アメリカのマイク・ポンペオ国務長官が今週来日します。同じタイミングで韓国とモンゴルにも行く予定でしたが、そちらは中止されました。「トランプ大統領が新型コロナウイルス陽性となったため、日程を短縮した」という報道が多いですが、「中止理由は明らかにされていない」という報道もあります。
なぜ日本には来るのか?
今回の主要な来日目的は、10月6日に東京で開催される日本・アメリカ・オーストラリア・インドの外相会合です。この4ヵ国は全て海洋国家かつ民主国、そして中国の脅威に直面しているという共通点があります。
そこで4ヵ国が「クアッドプラス(Quad plus)」という安全保障協議体を結成し、軍事面や情報分析面で協力してインド・太平洋地域の安全保障を守ろうというのです。クアッドを最初に提唱したのは第一次政権時の安倍晋三元首相です。

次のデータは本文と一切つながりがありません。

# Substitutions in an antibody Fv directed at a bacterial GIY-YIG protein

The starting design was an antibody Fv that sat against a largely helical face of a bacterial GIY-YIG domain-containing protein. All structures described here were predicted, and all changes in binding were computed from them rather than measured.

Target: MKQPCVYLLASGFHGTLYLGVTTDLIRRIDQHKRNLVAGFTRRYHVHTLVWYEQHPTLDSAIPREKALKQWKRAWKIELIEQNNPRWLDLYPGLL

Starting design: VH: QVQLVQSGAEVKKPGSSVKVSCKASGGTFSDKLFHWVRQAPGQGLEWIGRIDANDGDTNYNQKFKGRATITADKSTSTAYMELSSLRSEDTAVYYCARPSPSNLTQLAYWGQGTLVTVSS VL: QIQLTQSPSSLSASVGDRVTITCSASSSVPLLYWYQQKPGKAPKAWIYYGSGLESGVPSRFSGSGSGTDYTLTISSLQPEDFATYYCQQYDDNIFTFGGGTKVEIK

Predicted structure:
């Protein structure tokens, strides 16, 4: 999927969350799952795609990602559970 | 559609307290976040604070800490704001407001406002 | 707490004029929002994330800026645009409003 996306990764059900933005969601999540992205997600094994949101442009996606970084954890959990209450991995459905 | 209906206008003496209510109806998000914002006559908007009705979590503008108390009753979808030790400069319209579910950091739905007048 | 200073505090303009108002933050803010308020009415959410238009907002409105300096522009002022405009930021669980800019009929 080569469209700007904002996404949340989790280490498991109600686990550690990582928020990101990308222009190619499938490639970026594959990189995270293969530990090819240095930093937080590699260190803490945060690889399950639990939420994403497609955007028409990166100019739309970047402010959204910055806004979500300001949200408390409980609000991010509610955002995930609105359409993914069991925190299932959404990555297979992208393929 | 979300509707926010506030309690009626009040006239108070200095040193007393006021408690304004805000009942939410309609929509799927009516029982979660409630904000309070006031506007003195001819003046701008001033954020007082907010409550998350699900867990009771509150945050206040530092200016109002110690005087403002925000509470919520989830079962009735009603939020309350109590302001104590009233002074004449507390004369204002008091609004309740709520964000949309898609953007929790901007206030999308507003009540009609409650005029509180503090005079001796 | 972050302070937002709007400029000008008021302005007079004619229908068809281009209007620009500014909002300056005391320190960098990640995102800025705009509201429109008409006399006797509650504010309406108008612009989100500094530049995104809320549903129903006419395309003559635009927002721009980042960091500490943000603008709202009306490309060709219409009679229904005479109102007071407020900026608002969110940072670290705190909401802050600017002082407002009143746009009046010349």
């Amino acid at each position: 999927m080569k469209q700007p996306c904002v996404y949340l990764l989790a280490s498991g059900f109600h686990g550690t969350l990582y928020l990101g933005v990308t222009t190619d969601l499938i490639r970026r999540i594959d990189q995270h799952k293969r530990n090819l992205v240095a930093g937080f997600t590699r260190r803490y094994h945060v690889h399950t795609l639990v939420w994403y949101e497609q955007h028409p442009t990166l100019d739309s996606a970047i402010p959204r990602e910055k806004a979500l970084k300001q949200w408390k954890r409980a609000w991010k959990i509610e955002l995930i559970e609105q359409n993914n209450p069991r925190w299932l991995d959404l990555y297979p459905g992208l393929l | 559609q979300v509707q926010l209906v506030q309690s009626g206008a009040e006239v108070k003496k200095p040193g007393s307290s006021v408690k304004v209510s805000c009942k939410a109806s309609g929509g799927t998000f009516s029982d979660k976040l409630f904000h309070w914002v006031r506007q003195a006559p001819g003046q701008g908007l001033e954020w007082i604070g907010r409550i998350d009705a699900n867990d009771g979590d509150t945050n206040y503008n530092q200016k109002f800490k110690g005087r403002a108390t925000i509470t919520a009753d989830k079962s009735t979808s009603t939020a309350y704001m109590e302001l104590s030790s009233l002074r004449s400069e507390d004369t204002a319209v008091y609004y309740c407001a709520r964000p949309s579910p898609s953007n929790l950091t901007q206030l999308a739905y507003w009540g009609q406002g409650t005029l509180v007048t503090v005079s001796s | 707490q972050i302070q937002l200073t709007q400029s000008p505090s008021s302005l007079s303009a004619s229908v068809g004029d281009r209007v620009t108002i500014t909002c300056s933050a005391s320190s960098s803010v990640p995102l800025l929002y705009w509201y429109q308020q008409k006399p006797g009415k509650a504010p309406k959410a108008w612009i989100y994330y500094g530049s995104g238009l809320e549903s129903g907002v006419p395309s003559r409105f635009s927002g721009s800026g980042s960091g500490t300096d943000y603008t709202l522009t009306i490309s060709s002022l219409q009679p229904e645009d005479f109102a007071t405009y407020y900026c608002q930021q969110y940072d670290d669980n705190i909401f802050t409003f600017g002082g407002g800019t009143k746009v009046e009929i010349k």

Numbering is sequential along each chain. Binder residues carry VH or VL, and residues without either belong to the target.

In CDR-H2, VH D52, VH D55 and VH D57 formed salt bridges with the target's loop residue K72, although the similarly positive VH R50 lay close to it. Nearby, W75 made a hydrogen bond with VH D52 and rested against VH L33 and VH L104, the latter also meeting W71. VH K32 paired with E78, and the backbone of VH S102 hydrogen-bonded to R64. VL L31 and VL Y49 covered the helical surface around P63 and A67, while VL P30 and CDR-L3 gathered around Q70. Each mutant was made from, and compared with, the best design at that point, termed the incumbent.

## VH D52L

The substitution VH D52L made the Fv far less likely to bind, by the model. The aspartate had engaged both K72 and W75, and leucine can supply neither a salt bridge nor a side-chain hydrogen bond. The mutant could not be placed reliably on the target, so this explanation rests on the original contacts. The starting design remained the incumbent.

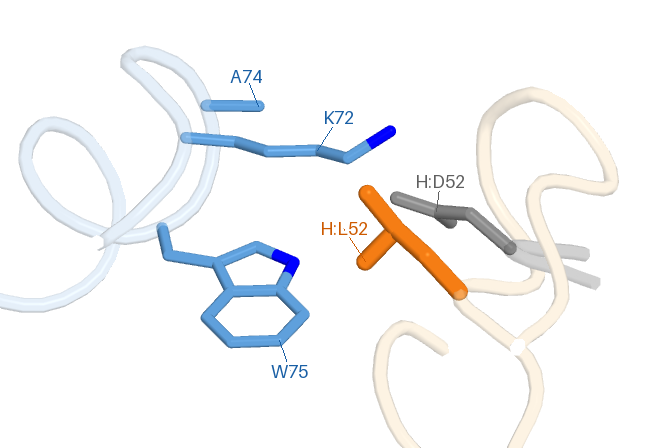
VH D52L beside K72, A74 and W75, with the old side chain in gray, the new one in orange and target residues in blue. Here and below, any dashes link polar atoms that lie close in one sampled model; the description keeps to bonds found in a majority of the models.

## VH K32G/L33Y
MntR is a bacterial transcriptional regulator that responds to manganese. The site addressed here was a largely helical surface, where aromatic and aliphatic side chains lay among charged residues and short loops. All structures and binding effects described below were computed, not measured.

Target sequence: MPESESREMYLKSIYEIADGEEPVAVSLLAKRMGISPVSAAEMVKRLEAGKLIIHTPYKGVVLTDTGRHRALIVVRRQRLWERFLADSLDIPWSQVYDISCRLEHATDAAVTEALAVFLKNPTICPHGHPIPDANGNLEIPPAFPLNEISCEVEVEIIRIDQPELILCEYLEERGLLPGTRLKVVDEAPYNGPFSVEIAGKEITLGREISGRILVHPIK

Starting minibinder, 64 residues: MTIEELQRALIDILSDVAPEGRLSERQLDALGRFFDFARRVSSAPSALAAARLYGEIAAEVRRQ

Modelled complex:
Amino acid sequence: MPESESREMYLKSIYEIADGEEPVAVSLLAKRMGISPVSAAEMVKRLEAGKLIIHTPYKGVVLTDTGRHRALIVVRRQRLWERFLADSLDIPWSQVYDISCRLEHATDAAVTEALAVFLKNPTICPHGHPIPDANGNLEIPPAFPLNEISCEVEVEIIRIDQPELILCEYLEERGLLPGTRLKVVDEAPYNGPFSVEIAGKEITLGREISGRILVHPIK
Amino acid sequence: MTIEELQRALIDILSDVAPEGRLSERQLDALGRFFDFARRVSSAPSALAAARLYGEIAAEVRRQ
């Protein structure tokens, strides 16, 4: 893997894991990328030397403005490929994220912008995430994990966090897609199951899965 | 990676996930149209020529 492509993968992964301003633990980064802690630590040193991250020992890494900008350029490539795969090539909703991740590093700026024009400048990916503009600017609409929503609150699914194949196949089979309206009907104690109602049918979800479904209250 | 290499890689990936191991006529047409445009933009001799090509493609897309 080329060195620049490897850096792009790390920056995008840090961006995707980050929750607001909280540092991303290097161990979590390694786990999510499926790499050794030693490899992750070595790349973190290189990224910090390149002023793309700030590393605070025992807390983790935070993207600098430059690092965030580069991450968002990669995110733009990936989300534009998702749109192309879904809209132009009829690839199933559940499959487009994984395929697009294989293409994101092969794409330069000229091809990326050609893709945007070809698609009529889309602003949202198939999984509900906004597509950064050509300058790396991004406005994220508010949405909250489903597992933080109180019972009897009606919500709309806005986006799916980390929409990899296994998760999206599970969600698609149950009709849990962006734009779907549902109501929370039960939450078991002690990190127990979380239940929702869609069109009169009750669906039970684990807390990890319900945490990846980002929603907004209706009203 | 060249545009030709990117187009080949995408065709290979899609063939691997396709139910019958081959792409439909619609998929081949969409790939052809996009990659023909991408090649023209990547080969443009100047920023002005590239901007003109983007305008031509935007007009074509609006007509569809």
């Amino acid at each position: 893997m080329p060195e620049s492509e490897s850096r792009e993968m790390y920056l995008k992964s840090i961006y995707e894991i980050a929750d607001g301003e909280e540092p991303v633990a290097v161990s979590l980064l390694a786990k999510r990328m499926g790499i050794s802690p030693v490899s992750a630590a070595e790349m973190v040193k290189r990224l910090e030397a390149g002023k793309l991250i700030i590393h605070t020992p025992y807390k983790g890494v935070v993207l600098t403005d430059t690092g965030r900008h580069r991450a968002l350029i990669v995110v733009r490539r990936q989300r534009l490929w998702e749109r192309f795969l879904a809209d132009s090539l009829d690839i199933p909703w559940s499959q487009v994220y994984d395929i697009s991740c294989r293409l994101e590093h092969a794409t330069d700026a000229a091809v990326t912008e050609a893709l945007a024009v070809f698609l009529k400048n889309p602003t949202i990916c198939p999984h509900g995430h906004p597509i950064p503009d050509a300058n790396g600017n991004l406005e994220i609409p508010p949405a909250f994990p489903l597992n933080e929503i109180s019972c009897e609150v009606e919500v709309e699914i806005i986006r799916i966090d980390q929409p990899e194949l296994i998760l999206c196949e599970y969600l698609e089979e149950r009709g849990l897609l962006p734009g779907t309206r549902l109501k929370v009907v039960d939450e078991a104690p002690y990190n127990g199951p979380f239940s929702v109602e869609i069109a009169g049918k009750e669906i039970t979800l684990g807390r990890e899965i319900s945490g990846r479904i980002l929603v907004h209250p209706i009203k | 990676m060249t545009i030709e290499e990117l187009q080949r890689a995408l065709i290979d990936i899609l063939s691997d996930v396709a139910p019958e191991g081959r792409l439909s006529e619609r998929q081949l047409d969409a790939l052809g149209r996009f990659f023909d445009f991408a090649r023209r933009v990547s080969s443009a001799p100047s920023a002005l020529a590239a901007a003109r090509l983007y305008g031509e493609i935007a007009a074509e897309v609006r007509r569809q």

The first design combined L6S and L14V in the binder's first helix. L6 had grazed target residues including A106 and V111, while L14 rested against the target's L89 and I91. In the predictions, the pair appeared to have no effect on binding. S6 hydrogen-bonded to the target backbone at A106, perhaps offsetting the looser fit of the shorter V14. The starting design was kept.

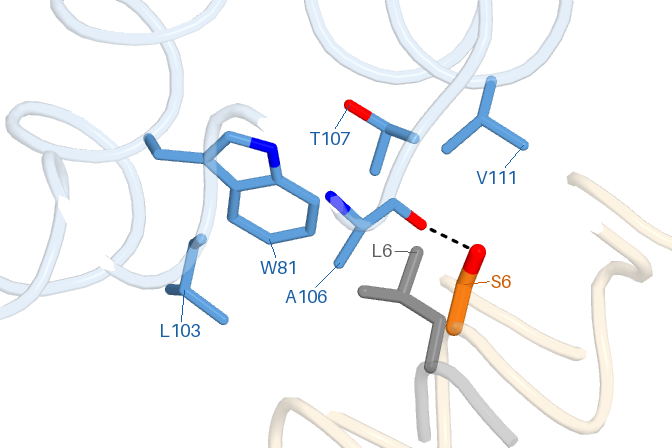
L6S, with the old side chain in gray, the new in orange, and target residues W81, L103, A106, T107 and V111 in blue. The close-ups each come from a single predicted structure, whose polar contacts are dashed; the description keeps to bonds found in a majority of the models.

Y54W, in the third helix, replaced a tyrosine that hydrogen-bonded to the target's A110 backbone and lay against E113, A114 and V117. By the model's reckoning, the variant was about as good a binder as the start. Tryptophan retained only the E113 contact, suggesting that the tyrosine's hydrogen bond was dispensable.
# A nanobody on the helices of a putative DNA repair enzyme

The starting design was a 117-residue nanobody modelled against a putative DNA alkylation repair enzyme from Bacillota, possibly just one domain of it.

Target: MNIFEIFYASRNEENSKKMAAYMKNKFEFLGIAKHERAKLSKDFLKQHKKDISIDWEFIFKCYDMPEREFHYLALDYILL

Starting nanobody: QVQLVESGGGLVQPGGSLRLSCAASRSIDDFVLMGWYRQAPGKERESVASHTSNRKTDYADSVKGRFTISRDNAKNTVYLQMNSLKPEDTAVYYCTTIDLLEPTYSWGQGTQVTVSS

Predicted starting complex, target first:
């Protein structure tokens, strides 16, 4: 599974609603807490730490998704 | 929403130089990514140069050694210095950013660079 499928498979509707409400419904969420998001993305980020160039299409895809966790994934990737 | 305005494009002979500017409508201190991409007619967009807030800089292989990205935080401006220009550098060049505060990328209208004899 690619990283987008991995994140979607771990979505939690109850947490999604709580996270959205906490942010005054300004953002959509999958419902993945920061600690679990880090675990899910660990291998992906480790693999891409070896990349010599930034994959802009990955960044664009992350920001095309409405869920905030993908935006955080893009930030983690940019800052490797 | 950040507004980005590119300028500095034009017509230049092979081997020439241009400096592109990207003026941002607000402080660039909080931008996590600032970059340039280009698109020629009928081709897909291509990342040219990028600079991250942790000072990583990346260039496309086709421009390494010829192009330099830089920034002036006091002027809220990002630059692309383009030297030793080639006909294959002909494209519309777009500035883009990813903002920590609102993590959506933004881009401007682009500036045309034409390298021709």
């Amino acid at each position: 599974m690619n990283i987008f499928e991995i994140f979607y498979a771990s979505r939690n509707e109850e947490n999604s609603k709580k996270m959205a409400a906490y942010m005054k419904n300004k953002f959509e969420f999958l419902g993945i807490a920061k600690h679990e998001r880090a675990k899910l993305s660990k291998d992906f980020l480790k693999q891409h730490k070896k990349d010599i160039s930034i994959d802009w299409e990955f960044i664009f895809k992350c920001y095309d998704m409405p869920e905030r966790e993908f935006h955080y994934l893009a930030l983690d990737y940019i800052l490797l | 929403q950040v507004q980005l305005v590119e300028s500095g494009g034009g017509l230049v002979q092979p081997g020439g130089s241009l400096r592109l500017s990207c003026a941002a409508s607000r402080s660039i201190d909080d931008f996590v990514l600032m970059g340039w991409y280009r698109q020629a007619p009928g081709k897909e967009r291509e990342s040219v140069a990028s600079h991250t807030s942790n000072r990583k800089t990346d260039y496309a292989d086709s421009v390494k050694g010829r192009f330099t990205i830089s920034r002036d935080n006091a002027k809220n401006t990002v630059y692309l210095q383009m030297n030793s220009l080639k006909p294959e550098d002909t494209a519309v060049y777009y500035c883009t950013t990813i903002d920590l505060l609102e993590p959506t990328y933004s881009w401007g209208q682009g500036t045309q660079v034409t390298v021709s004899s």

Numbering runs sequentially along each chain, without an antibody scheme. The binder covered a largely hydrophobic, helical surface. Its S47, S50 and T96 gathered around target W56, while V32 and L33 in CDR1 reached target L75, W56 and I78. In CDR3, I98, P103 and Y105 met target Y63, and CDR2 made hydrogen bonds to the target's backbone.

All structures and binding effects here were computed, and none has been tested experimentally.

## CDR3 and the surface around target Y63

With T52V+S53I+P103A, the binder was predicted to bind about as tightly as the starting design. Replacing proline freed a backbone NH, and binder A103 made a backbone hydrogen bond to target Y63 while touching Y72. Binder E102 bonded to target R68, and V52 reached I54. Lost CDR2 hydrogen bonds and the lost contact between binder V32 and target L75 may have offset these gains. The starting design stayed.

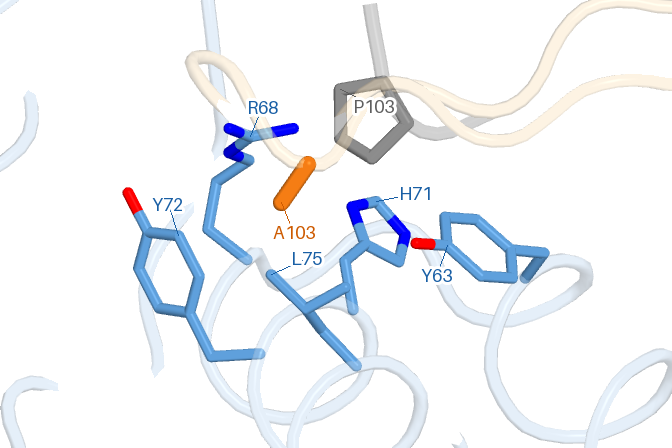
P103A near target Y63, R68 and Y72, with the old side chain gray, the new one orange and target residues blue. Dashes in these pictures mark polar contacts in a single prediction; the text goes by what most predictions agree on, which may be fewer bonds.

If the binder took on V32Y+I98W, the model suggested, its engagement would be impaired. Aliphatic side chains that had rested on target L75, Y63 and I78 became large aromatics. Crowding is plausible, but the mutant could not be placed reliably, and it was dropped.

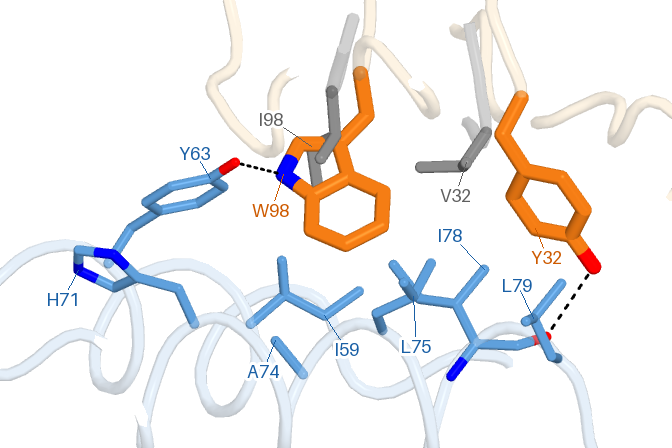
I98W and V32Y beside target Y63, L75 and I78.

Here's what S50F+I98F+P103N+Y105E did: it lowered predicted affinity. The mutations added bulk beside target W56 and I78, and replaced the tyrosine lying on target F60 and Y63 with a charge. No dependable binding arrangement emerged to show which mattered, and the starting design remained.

「プラス」とあるのは、他のアジア諸国も巻き込んで強力な連帯を作るためです。しかし韓国は「他国の利益を排除してはならない」とクアッドの存在を否定。事前に中国から牽制されていたようです。
モンゴルの意思はまだ不明であるものの、ポンペオ国務長官が訪問をやめたので不参加だと思います。当然ながら、モンゴルも中国から釘を刺されているはずです。
モンゴルはこれまで、隣国の中国とロシアと仲良くしつつ、第3の隣国である日本やアメリカとも良好な関係を保つ「バランス外交」を行ってきました。しかし米中がここまで激しく対立してしまった今、それも今後は難しくなるかもしれません。
モンゴルは民主国とはいえ、中国の手前、クアッドプラスに加わることは厳しい。だからと言って、オブザーバー国の立場を貫いてきた「上海協力機構」に正式加盟すれば、一気に中国とロシア寄りになり、アメリカ側と距離ができます。理想はどちらにも正式加盟せず、中国側ともアメリカ側とも付きすぎず離れすぎずのポジションを保つことだと思いますが……。
ポンペオ国務長官は10月中に改めて韓国とモンゴルを訪問するという話も出ています。内モンゴルで現在起きている問題を世界にアピールするためにも、ぜひ実現してほしいです。